_WHAT THE TASK ASKS:_ Lines of the listing that contain "starting" need to be copied.

=== Section Start ===

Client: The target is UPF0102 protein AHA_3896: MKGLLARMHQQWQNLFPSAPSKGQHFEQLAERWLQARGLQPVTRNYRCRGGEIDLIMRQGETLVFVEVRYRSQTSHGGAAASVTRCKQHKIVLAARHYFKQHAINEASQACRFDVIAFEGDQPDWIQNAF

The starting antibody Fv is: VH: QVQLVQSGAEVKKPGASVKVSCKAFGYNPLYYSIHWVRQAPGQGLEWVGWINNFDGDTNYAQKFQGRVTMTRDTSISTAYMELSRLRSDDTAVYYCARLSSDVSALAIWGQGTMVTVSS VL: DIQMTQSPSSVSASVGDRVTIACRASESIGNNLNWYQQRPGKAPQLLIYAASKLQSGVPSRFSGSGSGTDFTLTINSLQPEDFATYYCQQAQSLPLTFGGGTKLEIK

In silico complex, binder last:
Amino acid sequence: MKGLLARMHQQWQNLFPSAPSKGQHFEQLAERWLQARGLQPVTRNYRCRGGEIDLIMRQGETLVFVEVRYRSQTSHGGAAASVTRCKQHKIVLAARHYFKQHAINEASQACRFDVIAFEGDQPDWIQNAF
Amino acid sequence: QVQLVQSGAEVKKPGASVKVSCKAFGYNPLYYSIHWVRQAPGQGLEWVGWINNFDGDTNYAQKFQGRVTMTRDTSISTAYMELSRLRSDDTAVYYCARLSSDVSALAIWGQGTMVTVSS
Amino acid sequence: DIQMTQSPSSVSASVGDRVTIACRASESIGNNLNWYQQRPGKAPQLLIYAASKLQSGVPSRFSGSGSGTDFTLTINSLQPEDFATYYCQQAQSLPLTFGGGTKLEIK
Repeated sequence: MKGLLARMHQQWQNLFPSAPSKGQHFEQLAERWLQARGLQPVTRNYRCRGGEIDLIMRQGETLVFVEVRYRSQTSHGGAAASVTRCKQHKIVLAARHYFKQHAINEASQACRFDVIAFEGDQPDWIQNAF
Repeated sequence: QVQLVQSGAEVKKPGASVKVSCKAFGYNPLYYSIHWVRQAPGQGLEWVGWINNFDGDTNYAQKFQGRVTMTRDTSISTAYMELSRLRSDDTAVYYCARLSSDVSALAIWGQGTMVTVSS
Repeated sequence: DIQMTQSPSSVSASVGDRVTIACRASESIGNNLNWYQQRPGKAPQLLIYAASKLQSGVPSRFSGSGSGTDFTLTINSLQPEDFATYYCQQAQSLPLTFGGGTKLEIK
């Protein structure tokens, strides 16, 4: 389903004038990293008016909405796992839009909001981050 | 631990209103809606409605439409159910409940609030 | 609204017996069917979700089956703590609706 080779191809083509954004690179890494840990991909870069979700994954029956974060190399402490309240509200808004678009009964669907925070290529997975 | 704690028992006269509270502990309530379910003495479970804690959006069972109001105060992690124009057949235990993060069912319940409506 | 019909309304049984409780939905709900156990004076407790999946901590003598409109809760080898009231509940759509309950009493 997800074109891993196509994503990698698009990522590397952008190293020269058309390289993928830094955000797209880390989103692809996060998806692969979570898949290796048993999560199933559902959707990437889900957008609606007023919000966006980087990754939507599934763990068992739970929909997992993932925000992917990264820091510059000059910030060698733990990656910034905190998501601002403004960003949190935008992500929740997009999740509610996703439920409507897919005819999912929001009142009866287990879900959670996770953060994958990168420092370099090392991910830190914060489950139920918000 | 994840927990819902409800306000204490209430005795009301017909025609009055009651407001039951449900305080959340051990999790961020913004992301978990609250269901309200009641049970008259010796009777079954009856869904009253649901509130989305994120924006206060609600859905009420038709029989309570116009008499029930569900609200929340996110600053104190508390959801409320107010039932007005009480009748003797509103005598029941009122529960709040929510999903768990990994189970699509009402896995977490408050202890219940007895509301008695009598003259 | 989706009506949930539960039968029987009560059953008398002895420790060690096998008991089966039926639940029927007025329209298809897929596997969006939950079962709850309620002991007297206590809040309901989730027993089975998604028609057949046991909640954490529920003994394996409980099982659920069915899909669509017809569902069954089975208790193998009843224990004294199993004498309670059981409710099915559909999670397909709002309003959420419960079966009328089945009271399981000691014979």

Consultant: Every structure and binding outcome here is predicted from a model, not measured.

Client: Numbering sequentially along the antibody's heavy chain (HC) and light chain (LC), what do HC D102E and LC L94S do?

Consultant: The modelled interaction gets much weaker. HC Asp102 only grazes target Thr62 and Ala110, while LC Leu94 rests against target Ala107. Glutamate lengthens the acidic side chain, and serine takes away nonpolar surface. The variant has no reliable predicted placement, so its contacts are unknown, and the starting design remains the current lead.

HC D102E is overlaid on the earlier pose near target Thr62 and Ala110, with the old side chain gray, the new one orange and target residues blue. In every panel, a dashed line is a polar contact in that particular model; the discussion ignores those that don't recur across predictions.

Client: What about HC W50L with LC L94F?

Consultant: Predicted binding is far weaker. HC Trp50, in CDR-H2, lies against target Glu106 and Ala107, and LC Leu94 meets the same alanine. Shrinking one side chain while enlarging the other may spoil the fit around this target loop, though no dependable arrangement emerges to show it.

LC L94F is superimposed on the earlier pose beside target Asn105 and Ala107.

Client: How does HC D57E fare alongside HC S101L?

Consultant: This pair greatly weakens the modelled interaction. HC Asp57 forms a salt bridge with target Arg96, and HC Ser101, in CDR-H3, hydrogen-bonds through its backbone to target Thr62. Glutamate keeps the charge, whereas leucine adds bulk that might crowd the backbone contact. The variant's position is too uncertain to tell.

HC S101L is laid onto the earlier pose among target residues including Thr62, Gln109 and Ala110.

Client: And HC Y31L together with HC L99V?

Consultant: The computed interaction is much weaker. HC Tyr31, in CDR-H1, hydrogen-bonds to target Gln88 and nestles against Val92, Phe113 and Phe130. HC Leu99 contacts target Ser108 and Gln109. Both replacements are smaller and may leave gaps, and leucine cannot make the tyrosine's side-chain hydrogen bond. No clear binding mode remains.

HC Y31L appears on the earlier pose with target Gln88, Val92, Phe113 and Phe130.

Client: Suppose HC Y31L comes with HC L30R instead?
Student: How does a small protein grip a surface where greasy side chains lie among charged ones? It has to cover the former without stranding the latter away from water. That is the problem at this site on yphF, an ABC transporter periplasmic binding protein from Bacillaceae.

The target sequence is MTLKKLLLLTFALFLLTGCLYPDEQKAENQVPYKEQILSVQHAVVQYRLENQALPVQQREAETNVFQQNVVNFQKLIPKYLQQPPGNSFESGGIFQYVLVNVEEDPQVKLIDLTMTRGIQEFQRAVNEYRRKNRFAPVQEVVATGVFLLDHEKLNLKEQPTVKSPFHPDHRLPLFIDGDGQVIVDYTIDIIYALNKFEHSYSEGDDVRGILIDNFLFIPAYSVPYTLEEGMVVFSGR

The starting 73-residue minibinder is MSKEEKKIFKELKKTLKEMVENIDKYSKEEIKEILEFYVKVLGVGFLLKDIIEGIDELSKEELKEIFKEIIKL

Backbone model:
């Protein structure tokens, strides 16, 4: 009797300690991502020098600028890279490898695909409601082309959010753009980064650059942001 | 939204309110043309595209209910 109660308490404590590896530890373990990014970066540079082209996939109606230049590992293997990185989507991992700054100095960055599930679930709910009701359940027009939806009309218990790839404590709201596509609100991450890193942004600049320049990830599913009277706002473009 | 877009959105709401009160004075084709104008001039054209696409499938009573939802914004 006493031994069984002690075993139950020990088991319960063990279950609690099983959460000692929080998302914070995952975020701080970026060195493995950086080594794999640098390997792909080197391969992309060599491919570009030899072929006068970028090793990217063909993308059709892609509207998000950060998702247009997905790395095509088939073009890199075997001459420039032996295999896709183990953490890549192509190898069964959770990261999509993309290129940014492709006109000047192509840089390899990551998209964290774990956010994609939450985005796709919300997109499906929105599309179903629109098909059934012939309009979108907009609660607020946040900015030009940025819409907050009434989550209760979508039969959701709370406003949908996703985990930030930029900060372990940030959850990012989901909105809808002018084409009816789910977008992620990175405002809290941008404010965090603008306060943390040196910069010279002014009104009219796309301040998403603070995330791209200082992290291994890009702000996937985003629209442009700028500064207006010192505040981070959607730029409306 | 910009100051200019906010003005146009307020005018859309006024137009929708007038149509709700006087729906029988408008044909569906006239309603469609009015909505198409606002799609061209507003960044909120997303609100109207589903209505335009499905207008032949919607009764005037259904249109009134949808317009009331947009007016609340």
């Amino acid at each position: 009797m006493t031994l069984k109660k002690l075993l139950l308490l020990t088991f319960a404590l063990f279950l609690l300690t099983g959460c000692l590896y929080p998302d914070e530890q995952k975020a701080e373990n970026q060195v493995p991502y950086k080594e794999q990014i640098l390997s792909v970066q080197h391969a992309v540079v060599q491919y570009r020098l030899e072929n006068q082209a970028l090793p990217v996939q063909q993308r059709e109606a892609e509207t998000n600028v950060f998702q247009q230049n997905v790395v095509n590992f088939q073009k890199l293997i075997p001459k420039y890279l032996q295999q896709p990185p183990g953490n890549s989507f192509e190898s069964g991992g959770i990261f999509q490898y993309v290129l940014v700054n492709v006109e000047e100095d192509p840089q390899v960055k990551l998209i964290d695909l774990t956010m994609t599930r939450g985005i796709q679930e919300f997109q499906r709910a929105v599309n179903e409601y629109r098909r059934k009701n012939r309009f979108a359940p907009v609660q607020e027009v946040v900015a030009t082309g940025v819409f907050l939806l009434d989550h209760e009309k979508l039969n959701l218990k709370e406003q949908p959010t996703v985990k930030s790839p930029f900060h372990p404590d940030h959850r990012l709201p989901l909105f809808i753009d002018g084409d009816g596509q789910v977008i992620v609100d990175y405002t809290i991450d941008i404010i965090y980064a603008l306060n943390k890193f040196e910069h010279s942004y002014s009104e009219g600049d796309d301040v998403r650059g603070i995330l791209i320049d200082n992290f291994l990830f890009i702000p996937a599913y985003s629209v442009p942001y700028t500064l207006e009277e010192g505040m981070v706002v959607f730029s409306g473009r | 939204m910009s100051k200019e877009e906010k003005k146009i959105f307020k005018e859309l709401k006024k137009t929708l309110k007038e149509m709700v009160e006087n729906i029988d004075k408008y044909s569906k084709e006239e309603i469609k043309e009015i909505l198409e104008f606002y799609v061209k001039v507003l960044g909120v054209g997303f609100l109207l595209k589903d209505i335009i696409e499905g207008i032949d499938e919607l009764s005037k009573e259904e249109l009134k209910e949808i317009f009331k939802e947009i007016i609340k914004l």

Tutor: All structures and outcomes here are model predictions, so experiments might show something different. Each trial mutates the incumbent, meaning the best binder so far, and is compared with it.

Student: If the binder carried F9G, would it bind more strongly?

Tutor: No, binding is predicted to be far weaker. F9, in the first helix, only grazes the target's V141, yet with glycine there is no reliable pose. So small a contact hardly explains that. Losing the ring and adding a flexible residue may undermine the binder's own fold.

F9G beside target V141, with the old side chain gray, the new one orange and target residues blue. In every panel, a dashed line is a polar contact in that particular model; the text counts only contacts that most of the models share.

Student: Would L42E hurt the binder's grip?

=== Section End ===

_EXERCISE ANSWER:_
The starting antibody Fv is: VH: QVQLVQSGAEVKKPGASVKVSCKAFGYNPLYYSIHWVRQAPGQGLEWVGWINNFDGDTNYAQKFQGRVTMTRDTSISTAYMELSRLRSDDTAVYYCARLSSDVSALAIWGQGTMVTVSS VL: DIQMTQSPSSVSASVGDRVTIACRASESIGNNLNWYQQRPGKAPQLLIYAASKLQSGVPSRFSGSGSGTDFTLTINSLQPEDFATYYCQQAQSLPLTFGGGTKLEIK
Consultant: The modelled interaction gets much weaker. HC Asp102 only grazes target Thr62 and Ala110, while LC Leu94 rests against target Ala107. Glutamate lengthens the acidic side chain, and serine takes away nonpolar surface. The variant has no reliable predicted placement, so its contacts are unknown, and the starting design remains the current lead.
The starting 73-residue minibinder is MSKEEKKIFKELKKTLKEMVENIDKYSKEEIKEILEFYVKVLGVGFLLKDIIEGIDELSKEELKEIFKEIIKL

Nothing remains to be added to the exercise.